**** SUPPLIED INFORMATION

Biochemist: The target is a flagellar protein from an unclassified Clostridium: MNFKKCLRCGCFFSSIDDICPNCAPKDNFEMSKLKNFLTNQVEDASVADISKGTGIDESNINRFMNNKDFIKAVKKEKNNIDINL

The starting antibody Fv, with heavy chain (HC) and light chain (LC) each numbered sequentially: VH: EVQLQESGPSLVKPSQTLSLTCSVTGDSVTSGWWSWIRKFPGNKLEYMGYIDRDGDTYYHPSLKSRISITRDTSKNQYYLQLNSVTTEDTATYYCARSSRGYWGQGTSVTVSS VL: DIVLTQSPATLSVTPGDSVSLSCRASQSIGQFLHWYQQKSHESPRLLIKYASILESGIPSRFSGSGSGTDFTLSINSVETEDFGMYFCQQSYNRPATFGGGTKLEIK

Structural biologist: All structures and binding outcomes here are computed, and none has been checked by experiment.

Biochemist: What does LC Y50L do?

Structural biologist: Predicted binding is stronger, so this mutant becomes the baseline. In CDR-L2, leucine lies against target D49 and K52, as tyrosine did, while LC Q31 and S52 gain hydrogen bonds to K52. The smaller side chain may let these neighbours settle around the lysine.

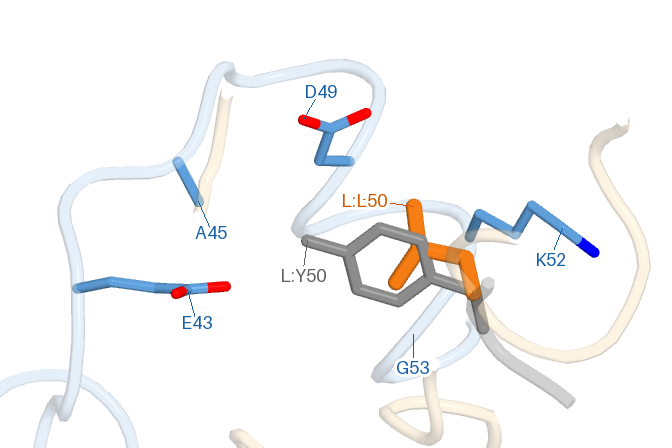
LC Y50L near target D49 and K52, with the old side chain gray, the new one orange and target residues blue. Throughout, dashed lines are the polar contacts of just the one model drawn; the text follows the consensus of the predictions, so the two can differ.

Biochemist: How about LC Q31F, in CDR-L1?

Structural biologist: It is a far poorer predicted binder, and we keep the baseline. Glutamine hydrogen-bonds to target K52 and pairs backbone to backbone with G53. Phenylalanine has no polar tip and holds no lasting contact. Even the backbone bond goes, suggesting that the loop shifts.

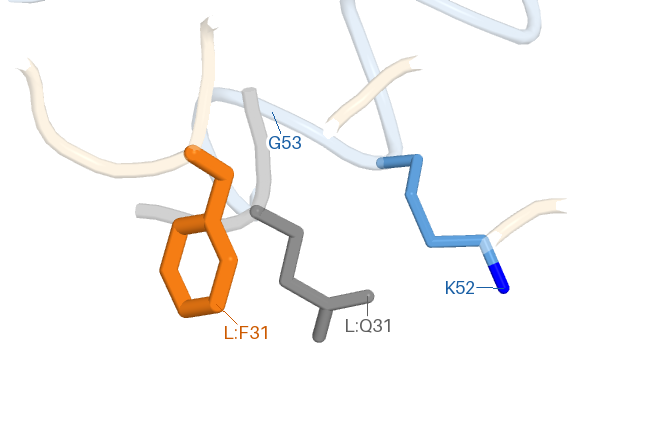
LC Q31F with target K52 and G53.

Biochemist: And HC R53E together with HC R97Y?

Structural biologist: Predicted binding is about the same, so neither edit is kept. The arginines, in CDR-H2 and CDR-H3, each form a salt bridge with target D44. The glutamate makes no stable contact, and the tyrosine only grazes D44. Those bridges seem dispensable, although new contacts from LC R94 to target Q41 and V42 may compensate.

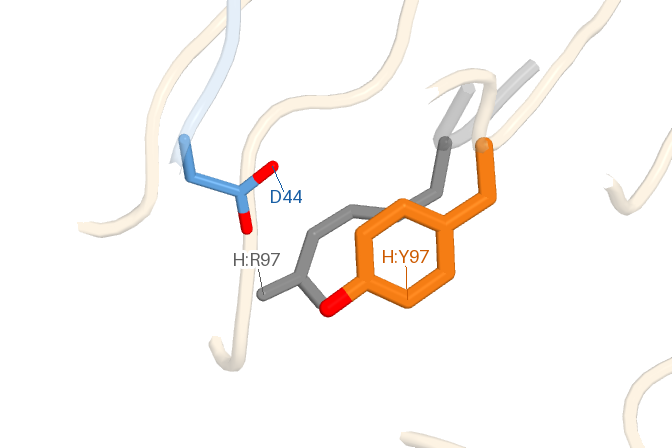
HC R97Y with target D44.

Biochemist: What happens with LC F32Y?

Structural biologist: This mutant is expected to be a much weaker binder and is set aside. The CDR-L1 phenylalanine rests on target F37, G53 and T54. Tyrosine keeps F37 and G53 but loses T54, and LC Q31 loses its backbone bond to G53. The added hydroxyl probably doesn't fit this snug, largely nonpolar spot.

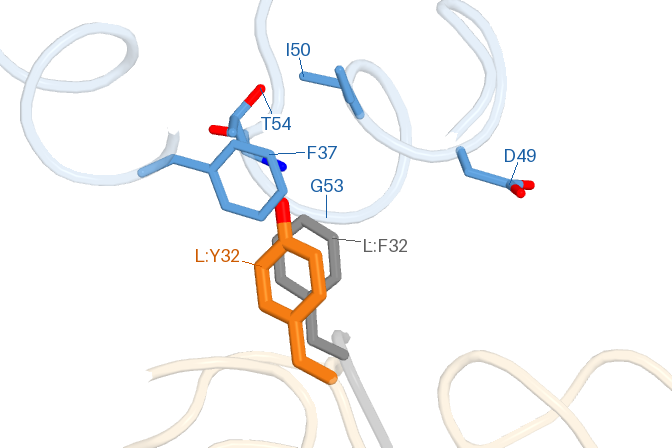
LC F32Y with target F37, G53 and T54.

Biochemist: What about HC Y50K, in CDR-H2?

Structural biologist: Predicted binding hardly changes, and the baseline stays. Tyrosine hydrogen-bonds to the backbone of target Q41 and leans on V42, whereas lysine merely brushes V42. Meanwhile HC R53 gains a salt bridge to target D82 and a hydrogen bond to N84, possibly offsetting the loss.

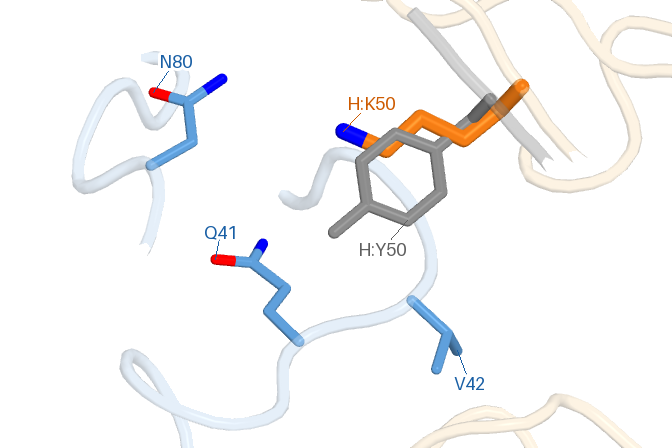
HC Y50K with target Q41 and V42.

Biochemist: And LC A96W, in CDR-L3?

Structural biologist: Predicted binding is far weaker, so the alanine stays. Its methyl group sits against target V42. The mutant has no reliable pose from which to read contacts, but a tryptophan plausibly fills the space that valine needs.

********

• **TASK BRIEF**
Write every line of the data out again exactly, leaving out all images.

• **ANSWER SECTION**
Biochemist: The target is a flagellar protein from an unclassified Clostridium: MNFKKCLRCGCFFSSIDDICPNCAPKDNFEMSKLKNFLTNQVEDASVADISKGTGIDESNINRFMNNKDFIKAVKKEKNNIDINL

The starting antibody Fv, with heavy chain (HC) and light chain (LC) each numbered sequentially: VH: EVQLQESGPSLVKPSQTLSLTCSVTGDSVTSGWWSWIRKFPGNKLEYMGYIDRDGDTYYHPSLKSRISITRDTSKNQYYLQLNSVTTEDTATYYCARSSRGYWGQGTSVTVSS VL: DIVLTQSPATLSVTPGDSVSLSCRASQSIGQFLHWYQQKSHESPRLLIKYASILESGIPSRFSGSGSGTDFTLSINSVETEDFGMYFCQQSYNRPATFGGGTKLEIK

Structural biologist: All structures and binding outcomes here are computed, and none has been checked by experiment.

Biochemist: What does LC Y50L do?

Structural biologist: Predicted binding is stronger, so this mutant becomes the baseline. In CDR-L2, leucine lies against target D49 and K52, as tyrosine did, while LC Q31 and S52 gain hydrogen bonds to K52. The smaller side chain may let these neighbours settle around the lysine.

LC Y50L near target D49 and K52, with the old side chain gray, the new one orange and target residues blue. Throughout, dashed lines are the polar contacts of just the one model drawn; the text follows the consensus of the predictions, so the two can differ.

Biochemist: How about LC Q31F, in CDR-L1?

Structural biologist: It is a far poorer predicted binder, and we keep the baseline. Glutamine hydrogen-bonds to target K52 and pairs backbone to backbone with G53. Phenylalanine has no polar tip and holds no lasting contact. Even the backbone bond goes, suggesting that the loop shifts.

LC Q31F with target K52 and G53.

Biochemist: And HC R53E together with HC R97Y?

Structural biologist: Predicted binding is about the same, so neither edit is kept. The arginines, in CDR-H2 and CDR-H3, each form a salt bridge with target D44. The glutamate makes no stable contact, and the tyrosine only grazes D44. Those bridges seem dispensable, although new contacts from LC R94 to target Q41 and V42 may compensate.

HC R97Y with target D44.

Biochemist: What happens with LC F32Y?

Structural biologist: This mutant is expected to be a much weaker binder and is set aside. The CDR-L1 phenylalanine rests on target F37, G53 and T54. Tyrosine keeps F37 and G53 but loses T54, and LC Q31 loses its backbone bond to G53. The added hydroxyl probably doesn't fit this snug, largely nonpolar spot.

LC F32Y with target F37, G53 and T54.

Biochemist: What about HC Y50K, in CDR-H2?

Structural biologist: Predicted binding hardly changes, and the baseline stays. Tyrosine hydrogen-bonds to the backbone of target Q41 and leans on V42, whereas lysine merely brushes V42. Meanwhile HC R53 gains a salt bridge to target D82 and a hydrogen bond to N84, possibly offsetting the loss.

HC Y50K with target Q41 and V42.

Biochemist: And LC A96W, in CDR-L3?

Structural biologist: Predicted binding is far weaker, so the alanine stays. Its methyl group sits against target V42. The mutant has no reliable pose from which to read contacts, but a tryptophan plausibly fills the space that valine needs.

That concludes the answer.